At 34, ‘Mommy Rocket’ Fraser-Pryce sprinter to beat in Tokyo
Every time Shelly-Ann Fraser-Pryce steps on the track, some sort of record is in jeopardy.
At the top of that list, of course, is Florence Griffith Joyner’s 33-year-old mark in the 100 meters.
At the upcoming Olympics, Fraser-Pryce, the 34-year-old mother from Jamaica, also could become the oldest person to win an individual Olympic sprint. And, she could become the first woman to win three 100-meter gold medals at the Games.
Not bad for an athlete who feared her career was over four years ago when she became pregnant, but who rebounded to win the world championship in 2019.
“Commitment is everything — today’s failure prepares you for tomorrow’s success,” Fraser-Pryce tweeted recently. “There’s no failure in progress, so keep going and push through.”
Where the world used to look to another Jamaican, Usain Bolt, to rewrite history at the Olympics, Bolt’s retirement turns the spotlight over to Fraser-Pryce, who is now the most-accomplished active 100-meter sprinter in the world. The chances for the “Pocket Rocket,” who now calls herself the “Mommy Rocket,” to put her name in the history book starts July 30 in Tokyo. Those chances increased dramatically earlier this month when the runner considered her main threat, American Sha’Carri Richardson, was banned for a positive test for marijuana.
Even without Richardson in the race, the sprints still have star power. Dina Asher-Smith, the British speedster who won 200-meter gold and 100-meter silver at the 2019 world championships, will be in the lineup, along with Shericka Jackson of Jamaica, who is now on the short list of women to run sub-11 seconds in the 100, sub-22 in the 200 and sub-50 in the 400.
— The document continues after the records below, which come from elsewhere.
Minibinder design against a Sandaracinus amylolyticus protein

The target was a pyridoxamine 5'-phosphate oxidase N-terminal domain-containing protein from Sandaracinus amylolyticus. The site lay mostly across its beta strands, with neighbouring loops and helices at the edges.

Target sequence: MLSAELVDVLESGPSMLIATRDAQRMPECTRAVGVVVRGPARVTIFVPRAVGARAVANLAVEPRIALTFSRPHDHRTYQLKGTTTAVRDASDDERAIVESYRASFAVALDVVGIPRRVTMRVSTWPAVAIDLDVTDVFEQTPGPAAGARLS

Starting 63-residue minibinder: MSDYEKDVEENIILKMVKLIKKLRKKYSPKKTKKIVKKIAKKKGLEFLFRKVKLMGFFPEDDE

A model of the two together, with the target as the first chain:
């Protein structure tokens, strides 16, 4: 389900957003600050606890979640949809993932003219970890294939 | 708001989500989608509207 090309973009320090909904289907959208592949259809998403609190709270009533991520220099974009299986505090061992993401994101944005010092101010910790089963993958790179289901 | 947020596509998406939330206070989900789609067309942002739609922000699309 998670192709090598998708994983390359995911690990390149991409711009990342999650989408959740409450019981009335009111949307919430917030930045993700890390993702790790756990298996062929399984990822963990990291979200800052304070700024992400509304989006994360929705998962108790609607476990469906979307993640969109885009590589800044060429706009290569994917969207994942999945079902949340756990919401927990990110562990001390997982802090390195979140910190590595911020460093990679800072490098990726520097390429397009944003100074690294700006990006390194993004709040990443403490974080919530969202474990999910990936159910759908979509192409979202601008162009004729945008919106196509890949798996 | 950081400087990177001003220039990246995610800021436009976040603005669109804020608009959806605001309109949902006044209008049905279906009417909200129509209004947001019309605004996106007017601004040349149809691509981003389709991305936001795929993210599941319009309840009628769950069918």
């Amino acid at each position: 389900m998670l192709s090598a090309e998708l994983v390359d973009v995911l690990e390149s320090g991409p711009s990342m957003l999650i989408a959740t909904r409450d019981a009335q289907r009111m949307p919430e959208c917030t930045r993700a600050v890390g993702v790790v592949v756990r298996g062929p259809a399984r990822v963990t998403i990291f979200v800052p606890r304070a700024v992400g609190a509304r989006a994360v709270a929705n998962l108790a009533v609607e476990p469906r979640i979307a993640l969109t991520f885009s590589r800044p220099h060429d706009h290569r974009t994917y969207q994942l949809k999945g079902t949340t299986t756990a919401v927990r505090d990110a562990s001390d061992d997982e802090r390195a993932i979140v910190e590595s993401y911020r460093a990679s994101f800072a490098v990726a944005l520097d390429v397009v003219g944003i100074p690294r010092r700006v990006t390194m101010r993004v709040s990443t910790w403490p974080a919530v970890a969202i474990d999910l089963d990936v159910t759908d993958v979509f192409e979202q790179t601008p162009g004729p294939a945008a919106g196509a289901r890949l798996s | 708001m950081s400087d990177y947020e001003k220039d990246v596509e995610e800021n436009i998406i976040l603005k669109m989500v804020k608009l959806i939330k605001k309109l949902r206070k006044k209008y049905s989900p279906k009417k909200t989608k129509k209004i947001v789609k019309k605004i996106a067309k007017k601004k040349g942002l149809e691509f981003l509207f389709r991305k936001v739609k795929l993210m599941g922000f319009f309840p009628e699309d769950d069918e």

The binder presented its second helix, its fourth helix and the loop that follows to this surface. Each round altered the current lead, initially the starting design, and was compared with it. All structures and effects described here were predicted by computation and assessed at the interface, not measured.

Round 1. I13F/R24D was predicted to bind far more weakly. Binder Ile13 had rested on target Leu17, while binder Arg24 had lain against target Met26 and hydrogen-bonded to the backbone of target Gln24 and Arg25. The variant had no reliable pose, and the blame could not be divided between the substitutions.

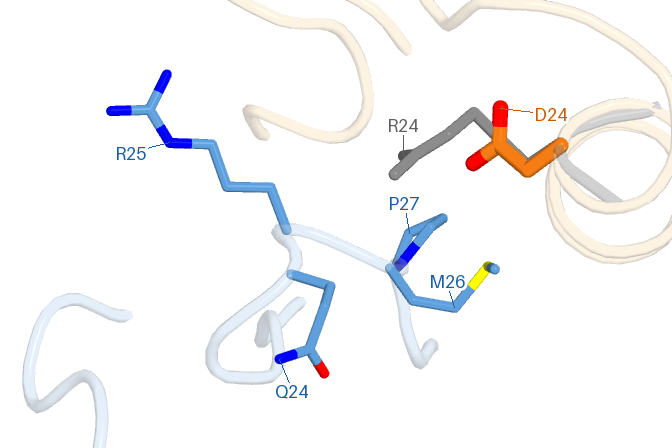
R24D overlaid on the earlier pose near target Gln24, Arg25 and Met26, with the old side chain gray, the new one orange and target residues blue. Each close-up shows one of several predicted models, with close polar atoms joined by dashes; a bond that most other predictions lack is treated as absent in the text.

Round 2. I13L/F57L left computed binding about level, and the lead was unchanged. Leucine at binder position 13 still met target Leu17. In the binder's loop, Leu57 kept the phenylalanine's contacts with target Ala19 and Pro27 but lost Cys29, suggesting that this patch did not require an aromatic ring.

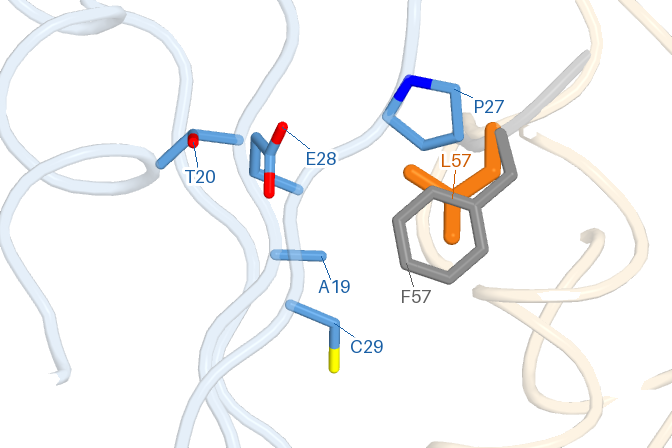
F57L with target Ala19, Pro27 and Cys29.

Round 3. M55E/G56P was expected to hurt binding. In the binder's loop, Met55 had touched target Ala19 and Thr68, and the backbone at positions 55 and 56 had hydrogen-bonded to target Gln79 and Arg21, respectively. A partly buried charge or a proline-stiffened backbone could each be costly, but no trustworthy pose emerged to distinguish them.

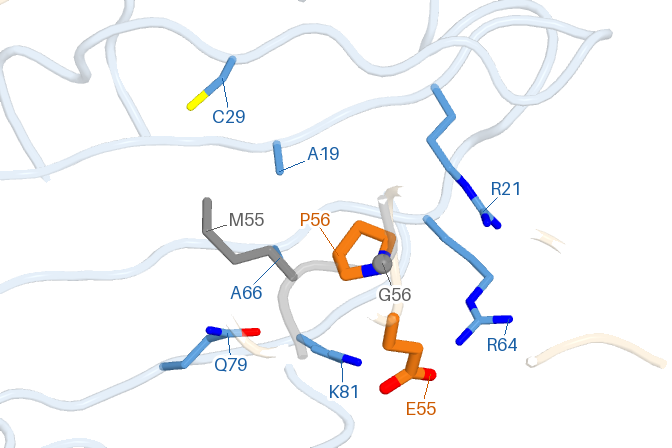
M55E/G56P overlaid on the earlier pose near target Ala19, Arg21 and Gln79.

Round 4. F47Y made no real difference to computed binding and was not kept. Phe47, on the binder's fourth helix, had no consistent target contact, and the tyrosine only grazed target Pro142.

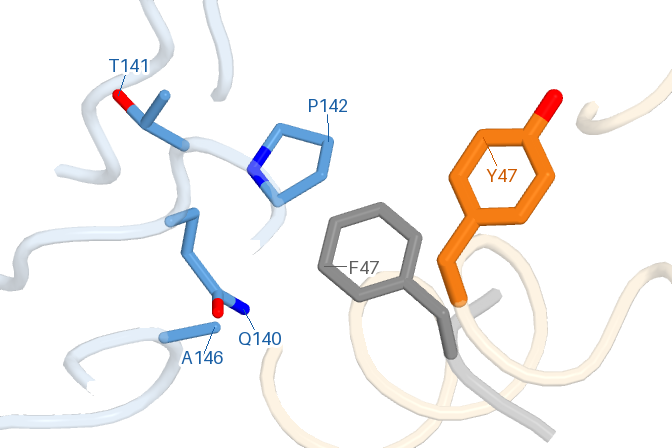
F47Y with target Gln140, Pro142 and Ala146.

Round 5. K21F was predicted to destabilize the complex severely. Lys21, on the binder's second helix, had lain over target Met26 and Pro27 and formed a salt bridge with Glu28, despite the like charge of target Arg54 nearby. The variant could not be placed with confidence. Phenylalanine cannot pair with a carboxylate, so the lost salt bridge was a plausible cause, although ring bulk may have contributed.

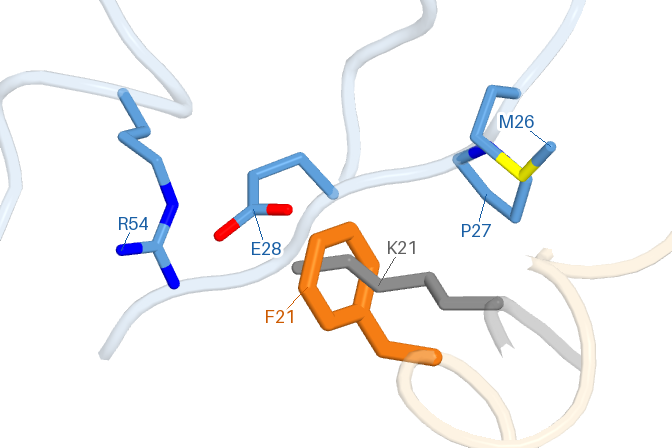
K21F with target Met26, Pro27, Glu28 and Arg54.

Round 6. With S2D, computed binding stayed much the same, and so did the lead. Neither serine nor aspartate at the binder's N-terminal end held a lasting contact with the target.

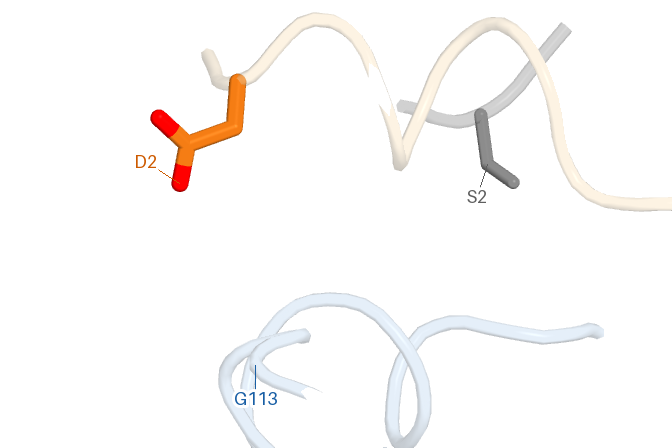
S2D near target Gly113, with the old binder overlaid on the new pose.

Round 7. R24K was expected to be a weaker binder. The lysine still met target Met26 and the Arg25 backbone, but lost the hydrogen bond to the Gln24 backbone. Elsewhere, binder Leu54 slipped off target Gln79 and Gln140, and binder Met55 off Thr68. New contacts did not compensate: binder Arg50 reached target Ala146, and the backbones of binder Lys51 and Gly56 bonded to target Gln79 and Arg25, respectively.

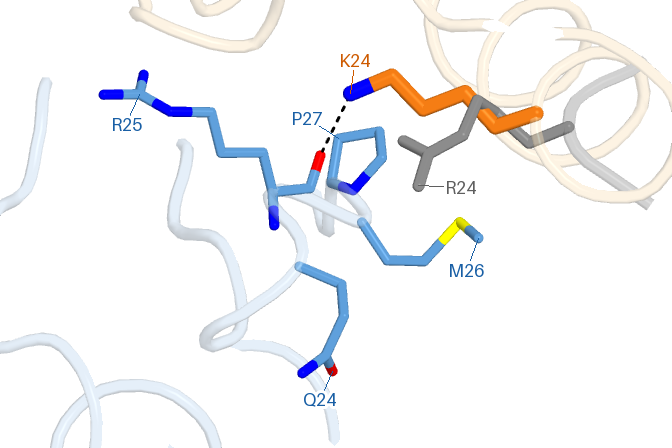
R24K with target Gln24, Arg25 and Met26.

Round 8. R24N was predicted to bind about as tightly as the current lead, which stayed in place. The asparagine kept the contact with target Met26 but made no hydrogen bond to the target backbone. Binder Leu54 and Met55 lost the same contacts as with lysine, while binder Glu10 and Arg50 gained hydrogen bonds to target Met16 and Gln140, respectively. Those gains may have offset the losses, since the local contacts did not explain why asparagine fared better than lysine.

“Working hard is definitely paying off, and I’m enjoying it,” Jackson tweeted recently.
Fraser-Pryce will also be a factor in the 200, which she also won at Jamaica’s recent Olympic qualifier; she has a 2012 Olympic silver medal at that distance, as well. That race is also expected to include Asher-Smith; Shaunae Miller-Uibo of the Bahamas, who, because of the Olympic schedule, has to choose between the 200 and 400, and has indicated she wants the 200; and American Gabby Thomas, who ran 21.61 at Olympic trials to become the second-fastest woman in history at the distance, behind only Griffith Joyner.
“Now I’m just going to have to map out a different trajectory for my life,” Thomas said.
On June 5, it was Fraser-Pryce who became the second-fastest woman in history in the 100 — her time of 10.63 declared to the world that she was, indeed, ready for the push to Tokyo.
“Honestly no… I never expected I would run 10.6 and think it’s a good thing because there was no pressure,” Fraser-Pryce said when she posted the time.